◆ **Exercise goal**:
From the records below, work out how many lines contain "bacterial". Reply with that number alone.

◆ **Exercise material**:
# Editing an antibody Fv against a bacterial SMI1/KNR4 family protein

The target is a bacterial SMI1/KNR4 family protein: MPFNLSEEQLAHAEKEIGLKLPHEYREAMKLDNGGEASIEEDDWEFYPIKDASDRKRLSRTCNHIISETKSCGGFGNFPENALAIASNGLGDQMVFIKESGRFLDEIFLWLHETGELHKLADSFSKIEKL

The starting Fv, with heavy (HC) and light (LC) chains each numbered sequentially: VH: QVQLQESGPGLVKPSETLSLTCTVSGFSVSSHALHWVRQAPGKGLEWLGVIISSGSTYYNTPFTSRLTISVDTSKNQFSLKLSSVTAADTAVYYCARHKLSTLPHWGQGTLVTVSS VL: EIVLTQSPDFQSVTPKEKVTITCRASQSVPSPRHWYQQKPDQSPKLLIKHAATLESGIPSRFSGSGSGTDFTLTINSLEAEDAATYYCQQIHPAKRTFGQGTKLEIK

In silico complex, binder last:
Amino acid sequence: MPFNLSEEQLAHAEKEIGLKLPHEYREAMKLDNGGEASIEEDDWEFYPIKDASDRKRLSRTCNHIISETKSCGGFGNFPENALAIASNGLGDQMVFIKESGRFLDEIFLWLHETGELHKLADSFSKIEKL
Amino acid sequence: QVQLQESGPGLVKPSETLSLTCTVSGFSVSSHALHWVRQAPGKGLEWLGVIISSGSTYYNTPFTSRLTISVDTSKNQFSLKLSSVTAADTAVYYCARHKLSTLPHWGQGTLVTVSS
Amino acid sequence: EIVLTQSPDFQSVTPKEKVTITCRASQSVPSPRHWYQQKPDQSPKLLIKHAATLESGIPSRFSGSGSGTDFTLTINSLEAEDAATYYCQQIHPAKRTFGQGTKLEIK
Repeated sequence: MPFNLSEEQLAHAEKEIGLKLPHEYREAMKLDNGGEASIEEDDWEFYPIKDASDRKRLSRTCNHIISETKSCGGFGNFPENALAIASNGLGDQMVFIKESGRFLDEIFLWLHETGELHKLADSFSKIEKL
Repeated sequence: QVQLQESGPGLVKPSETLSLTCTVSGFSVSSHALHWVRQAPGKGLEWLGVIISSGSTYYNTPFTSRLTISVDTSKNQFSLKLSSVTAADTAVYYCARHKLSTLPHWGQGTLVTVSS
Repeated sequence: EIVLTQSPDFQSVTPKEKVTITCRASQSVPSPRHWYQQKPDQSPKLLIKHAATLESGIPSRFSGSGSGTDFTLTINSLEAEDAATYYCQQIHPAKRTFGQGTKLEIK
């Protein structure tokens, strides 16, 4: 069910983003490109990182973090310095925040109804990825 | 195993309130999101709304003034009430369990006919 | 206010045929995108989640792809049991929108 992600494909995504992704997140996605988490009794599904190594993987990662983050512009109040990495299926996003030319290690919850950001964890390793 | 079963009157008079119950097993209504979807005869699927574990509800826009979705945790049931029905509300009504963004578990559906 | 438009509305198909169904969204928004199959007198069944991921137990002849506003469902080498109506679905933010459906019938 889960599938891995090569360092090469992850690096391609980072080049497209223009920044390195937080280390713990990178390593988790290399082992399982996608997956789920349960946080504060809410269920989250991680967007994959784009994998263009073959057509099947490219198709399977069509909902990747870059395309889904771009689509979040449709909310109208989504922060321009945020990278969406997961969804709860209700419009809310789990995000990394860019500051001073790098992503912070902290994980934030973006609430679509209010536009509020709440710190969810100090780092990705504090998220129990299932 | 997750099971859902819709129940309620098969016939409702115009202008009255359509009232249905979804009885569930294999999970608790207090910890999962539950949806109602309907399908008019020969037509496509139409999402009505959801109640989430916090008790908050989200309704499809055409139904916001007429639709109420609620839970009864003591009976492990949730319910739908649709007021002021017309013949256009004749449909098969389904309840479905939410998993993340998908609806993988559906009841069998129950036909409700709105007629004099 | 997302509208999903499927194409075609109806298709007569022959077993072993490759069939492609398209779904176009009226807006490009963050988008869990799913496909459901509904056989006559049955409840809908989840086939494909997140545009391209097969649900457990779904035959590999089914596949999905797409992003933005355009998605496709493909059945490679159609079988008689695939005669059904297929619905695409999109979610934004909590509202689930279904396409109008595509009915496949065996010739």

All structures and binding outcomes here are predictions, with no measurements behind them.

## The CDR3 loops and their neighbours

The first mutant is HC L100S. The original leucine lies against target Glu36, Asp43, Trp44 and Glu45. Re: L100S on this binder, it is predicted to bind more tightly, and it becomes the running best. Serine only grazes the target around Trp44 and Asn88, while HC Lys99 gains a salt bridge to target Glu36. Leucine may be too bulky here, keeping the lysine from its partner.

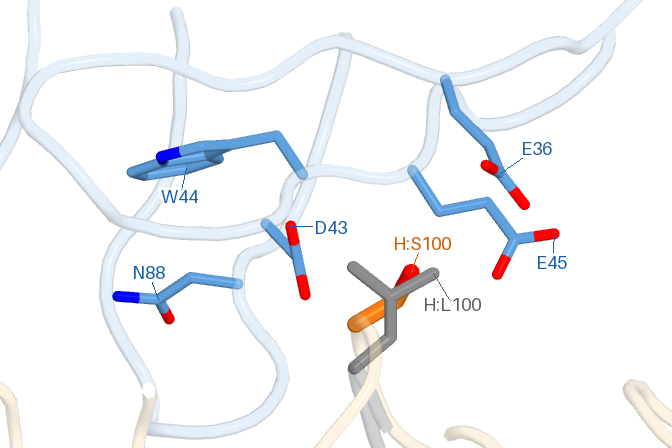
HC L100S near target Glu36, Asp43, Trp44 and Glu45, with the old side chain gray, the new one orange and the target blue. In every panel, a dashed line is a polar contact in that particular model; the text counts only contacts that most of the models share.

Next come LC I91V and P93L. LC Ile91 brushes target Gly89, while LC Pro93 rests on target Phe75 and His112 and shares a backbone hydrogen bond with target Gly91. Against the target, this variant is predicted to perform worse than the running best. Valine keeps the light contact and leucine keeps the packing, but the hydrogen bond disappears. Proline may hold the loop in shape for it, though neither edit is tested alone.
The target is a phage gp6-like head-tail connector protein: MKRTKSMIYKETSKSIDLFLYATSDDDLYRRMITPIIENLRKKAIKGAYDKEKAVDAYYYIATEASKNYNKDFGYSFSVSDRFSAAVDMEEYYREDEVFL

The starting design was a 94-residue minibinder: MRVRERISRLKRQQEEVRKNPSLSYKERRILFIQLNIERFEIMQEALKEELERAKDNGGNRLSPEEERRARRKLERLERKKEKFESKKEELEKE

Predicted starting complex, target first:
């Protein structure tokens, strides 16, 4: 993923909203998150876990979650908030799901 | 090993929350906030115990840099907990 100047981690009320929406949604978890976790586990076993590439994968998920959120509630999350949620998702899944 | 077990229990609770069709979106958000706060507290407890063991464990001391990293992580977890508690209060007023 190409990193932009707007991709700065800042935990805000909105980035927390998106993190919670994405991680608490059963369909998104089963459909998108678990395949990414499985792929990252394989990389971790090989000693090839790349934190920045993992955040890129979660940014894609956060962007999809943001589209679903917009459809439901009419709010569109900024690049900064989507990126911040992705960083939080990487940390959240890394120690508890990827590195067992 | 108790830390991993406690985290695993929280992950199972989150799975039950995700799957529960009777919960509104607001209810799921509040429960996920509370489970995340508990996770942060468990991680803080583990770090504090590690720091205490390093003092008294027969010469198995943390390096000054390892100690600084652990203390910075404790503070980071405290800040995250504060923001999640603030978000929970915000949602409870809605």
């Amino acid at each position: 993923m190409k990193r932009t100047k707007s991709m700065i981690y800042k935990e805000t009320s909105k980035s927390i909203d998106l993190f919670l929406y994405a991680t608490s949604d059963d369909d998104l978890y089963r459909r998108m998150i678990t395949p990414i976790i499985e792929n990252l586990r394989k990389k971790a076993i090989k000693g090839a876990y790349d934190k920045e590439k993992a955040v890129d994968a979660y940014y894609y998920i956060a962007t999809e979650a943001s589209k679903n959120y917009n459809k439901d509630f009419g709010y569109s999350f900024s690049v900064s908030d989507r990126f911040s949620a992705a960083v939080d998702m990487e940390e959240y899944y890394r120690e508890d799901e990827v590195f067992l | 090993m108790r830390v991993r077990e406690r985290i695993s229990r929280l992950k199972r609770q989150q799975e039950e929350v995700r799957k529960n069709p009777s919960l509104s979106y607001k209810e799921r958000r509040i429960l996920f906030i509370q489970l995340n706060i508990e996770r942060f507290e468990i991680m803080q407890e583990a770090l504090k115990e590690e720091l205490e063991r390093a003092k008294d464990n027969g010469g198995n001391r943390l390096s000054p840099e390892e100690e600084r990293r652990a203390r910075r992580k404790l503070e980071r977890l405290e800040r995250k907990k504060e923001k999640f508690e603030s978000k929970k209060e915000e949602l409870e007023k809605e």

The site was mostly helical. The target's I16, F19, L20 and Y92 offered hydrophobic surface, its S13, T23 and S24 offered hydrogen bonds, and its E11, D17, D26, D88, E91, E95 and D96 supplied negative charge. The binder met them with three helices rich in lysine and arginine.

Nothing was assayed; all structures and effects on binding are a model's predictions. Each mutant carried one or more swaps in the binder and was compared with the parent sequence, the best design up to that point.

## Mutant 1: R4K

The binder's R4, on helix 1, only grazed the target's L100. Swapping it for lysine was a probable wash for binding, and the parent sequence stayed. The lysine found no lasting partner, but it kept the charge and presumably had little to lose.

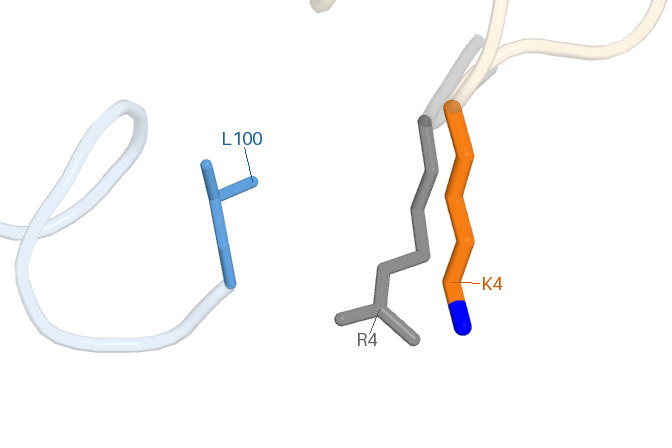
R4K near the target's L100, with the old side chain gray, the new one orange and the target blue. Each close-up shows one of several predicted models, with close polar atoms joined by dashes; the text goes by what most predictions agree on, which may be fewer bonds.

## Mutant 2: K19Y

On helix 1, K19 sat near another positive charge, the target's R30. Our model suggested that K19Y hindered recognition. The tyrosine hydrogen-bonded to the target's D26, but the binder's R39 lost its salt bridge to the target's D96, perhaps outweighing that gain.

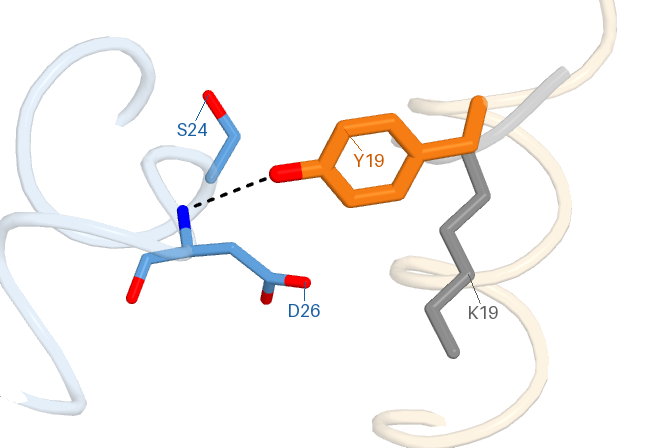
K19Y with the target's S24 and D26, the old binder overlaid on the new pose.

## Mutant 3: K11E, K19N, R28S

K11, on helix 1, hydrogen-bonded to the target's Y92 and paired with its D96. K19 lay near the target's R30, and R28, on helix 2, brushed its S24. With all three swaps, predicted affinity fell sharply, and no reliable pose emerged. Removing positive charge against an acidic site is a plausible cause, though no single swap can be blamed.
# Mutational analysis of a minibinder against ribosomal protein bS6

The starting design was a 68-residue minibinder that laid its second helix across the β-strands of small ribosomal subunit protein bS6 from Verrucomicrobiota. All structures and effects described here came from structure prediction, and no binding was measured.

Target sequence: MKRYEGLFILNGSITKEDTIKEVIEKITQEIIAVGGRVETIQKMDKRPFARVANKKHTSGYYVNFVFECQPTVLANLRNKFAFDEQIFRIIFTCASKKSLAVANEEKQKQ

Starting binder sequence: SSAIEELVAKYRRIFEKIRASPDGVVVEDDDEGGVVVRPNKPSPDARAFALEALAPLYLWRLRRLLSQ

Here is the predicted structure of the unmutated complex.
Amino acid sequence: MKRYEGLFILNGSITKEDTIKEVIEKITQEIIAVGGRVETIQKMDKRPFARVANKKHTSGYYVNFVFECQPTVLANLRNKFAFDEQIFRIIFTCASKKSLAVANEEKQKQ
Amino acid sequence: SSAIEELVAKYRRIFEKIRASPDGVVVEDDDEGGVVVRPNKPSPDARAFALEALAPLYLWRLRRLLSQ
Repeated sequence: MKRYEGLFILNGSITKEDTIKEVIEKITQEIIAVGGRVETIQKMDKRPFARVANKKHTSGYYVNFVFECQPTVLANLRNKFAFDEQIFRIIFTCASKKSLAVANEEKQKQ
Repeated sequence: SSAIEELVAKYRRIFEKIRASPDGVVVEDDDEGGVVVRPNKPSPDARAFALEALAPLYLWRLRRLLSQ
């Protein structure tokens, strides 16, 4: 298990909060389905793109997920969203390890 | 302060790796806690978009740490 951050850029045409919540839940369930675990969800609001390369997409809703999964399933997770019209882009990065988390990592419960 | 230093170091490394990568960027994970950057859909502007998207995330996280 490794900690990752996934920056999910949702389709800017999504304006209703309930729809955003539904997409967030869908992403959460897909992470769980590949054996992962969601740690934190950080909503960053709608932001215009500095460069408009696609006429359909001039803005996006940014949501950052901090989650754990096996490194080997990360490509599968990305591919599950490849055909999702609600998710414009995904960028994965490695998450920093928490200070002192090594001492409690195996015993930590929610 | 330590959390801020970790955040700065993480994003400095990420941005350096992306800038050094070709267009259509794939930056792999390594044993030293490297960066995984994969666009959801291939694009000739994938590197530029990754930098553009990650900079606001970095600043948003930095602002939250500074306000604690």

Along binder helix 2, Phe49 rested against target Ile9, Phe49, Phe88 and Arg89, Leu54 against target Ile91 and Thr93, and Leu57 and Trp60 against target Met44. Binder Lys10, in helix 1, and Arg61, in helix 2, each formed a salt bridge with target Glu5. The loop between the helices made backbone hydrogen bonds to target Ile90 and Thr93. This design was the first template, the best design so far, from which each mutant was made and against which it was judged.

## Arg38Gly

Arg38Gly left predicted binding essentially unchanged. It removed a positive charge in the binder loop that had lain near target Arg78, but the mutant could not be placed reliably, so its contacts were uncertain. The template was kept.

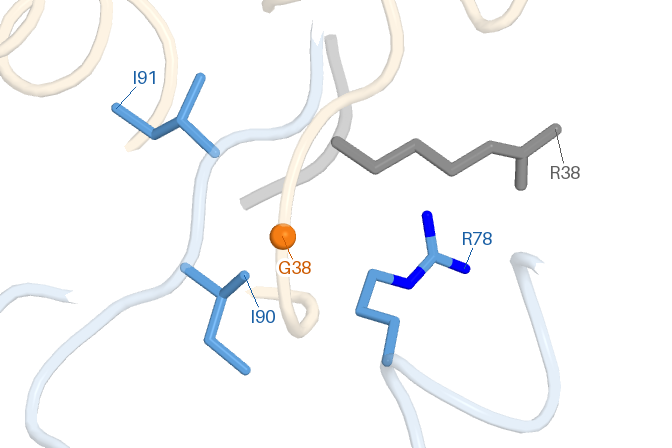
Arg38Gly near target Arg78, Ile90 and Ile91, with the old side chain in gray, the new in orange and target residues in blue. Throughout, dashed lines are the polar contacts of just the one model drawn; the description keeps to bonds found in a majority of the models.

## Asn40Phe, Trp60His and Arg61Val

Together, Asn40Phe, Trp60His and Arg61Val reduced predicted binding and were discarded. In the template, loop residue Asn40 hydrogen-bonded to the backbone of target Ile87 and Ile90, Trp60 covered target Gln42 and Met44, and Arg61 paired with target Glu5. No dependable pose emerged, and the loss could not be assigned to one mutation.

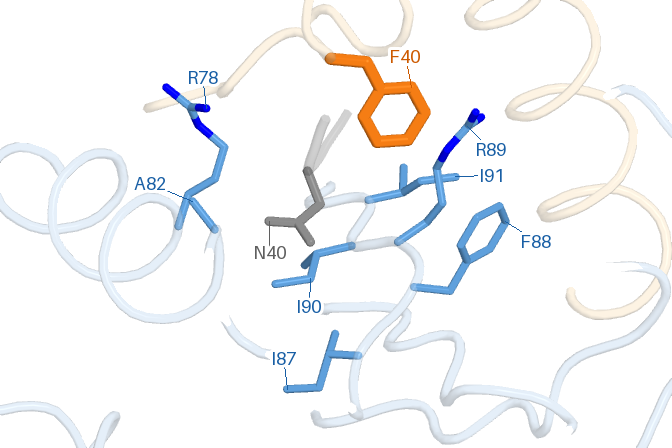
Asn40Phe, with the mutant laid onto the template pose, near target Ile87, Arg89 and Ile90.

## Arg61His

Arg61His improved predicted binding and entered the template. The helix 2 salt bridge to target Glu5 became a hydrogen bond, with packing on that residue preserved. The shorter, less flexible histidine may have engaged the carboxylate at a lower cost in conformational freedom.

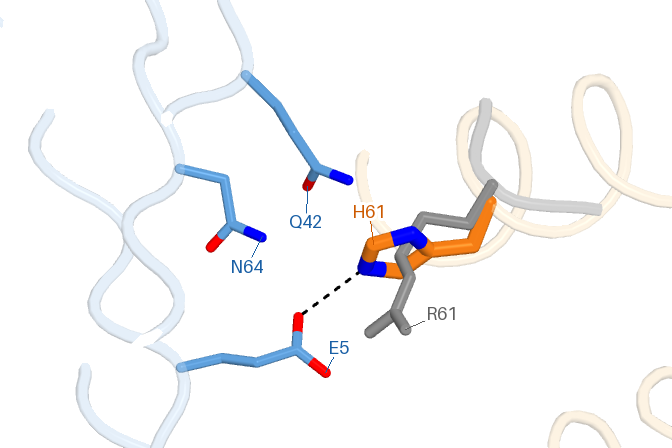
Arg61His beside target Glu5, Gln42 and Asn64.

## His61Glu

◆ **Your solution**:
2